#### Exercise brief
Below are records; state how many of their lines hold the word "residues", and give only the figure.

[Data items]
★ ★ ★
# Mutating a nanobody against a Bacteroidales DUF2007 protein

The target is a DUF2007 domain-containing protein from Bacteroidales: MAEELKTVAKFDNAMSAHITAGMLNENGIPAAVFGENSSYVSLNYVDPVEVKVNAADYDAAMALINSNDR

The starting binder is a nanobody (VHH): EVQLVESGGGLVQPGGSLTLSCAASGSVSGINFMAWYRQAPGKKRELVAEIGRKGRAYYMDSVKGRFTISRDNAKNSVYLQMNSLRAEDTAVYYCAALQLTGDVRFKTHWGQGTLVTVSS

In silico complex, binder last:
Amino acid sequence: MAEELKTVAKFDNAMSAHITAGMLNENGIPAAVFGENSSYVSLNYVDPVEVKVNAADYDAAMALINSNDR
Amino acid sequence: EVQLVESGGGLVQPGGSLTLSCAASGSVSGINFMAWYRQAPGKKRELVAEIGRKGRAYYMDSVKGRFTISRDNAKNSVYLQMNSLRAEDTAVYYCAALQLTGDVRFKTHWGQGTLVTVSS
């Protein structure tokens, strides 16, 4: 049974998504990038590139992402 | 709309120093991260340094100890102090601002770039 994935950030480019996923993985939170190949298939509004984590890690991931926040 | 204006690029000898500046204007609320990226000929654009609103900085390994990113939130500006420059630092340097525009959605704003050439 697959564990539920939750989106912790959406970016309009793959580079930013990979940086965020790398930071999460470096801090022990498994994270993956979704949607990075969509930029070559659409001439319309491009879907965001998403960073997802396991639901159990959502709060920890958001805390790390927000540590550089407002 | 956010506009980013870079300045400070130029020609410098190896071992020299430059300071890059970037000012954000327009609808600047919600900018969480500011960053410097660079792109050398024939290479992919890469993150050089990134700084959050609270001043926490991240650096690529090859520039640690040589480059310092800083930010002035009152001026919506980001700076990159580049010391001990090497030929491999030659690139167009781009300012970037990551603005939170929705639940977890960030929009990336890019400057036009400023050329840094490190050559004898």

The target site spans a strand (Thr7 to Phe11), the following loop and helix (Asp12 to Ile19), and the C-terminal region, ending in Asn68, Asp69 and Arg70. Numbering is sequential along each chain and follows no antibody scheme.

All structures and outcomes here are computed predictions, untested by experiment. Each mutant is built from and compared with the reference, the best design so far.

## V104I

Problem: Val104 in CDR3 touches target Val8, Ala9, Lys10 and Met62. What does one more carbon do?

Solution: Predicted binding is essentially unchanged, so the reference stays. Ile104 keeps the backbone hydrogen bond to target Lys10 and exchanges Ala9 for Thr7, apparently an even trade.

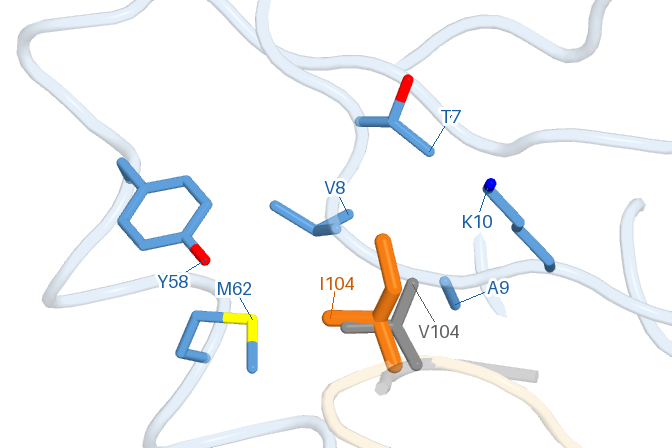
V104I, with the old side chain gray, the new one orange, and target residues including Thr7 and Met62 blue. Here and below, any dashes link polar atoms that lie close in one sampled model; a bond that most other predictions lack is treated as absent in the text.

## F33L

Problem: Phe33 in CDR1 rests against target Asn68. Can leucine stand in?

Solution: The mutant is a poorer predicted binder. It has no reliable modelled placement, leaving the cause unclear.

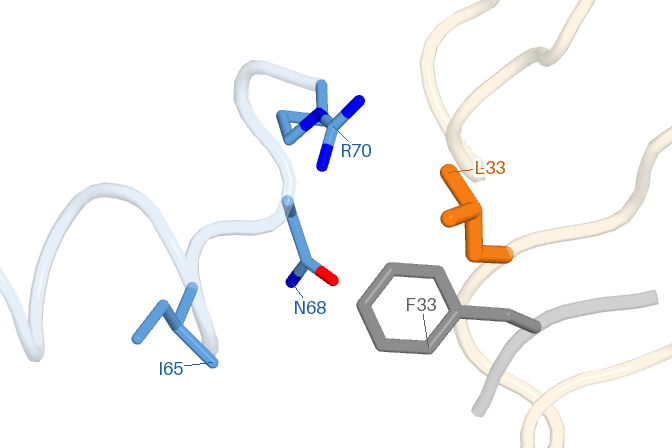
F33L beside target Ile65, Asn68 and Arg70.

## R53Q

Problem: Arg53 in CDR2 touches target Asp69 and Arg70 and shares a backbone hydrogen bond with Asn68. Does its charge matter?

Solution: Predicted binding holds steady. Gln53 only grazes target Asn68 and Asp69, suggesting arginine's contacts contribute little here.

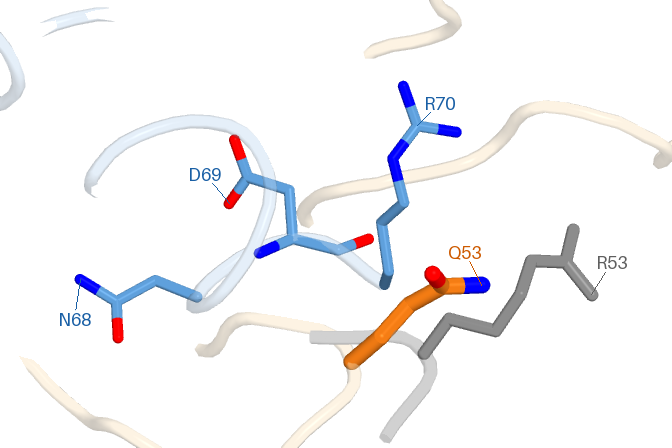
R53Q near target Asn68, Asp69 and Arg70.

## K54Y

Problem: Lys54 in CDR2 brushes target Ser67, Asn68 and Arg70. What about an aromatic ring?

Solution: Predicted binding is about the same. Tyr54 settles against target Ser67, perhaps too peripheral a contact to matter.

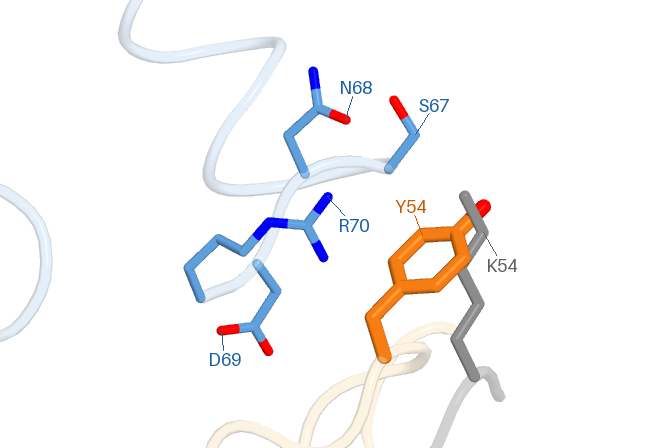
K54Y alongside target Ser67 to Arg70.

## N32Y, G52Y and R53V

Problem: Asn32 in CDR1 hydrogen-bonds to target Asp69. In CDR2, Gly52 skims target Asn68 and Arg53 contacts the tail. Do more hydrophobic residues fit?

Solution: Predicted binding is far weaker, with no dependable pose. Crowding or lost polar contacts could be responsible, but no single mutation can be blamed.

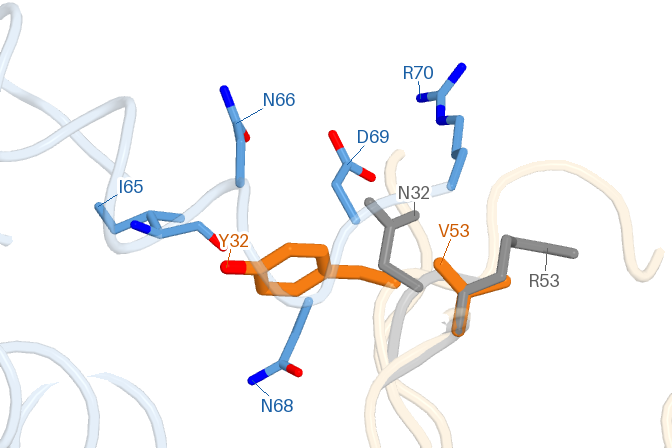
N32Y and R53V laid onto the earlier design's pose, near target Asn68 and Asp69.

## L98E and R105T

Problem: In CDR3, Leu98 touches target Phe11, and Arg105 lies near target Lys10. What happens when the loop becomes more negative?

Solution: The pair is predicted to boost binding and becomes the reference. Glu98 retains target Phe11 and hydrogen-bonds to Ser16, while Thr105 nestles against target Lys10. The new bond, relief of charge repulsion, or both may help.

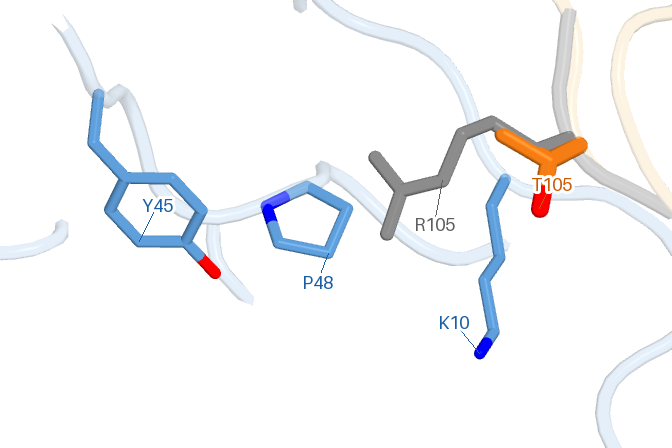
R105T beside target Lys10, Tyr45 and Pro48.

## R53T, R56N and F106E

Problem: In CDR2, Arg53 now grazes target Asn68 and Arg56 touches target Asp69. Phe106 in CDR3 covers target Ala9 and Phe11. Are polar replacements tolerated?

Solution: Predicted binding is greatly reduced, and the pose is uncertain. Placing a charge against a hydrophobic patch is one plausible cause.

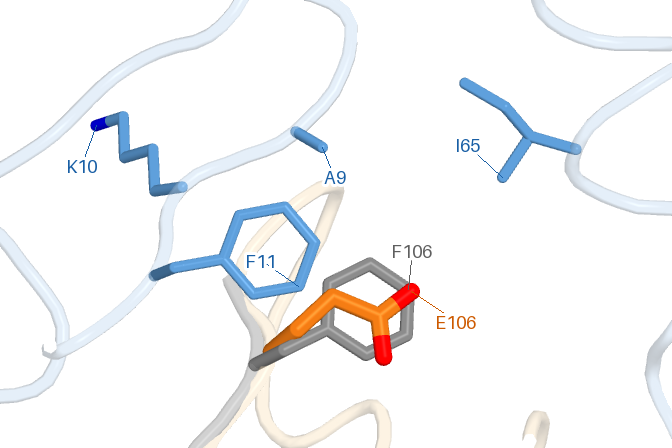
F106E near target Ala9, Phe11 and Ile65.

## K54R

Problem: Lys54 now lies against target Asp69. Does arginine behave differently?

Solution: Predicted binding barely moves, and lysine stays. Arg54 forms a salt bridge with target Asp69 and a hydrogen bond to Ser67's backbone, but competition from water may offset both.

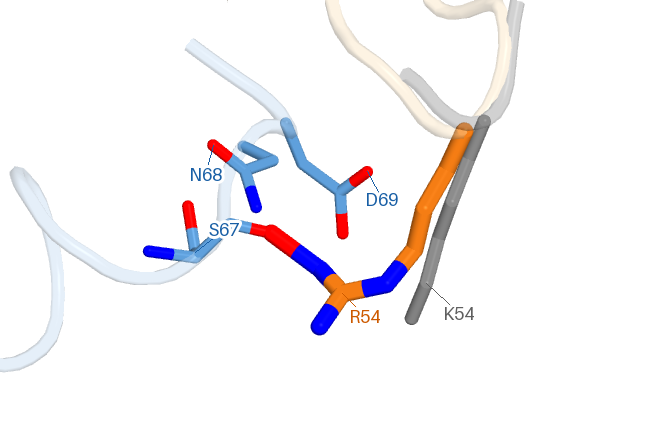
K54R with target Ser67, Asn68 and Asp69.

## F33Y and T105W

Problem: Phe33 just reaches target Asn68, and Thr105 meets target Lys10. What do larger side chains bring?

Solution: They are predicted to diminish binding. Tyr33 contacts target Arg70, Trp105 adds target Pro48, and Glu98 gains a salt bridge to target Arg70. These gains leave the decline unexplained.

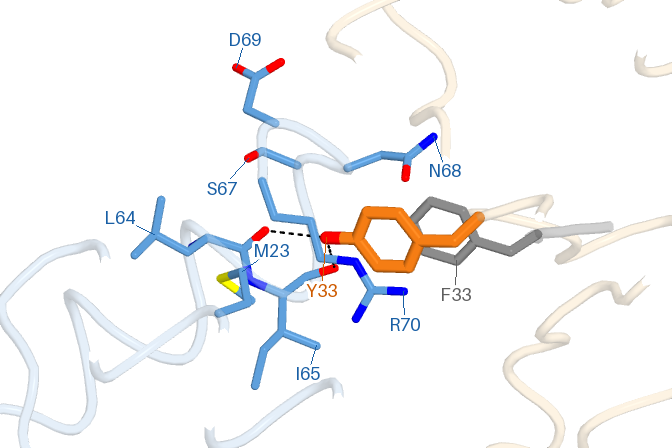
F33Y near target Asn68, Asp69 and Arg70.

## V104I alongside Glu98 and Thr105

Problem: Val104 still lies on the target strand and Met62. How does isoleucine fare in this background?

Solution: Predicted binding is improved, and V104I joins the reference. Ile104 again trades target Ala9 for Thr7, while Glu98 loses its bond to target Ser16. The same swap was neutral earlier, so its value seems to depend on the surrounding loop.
★ ★ ★
#### Result
2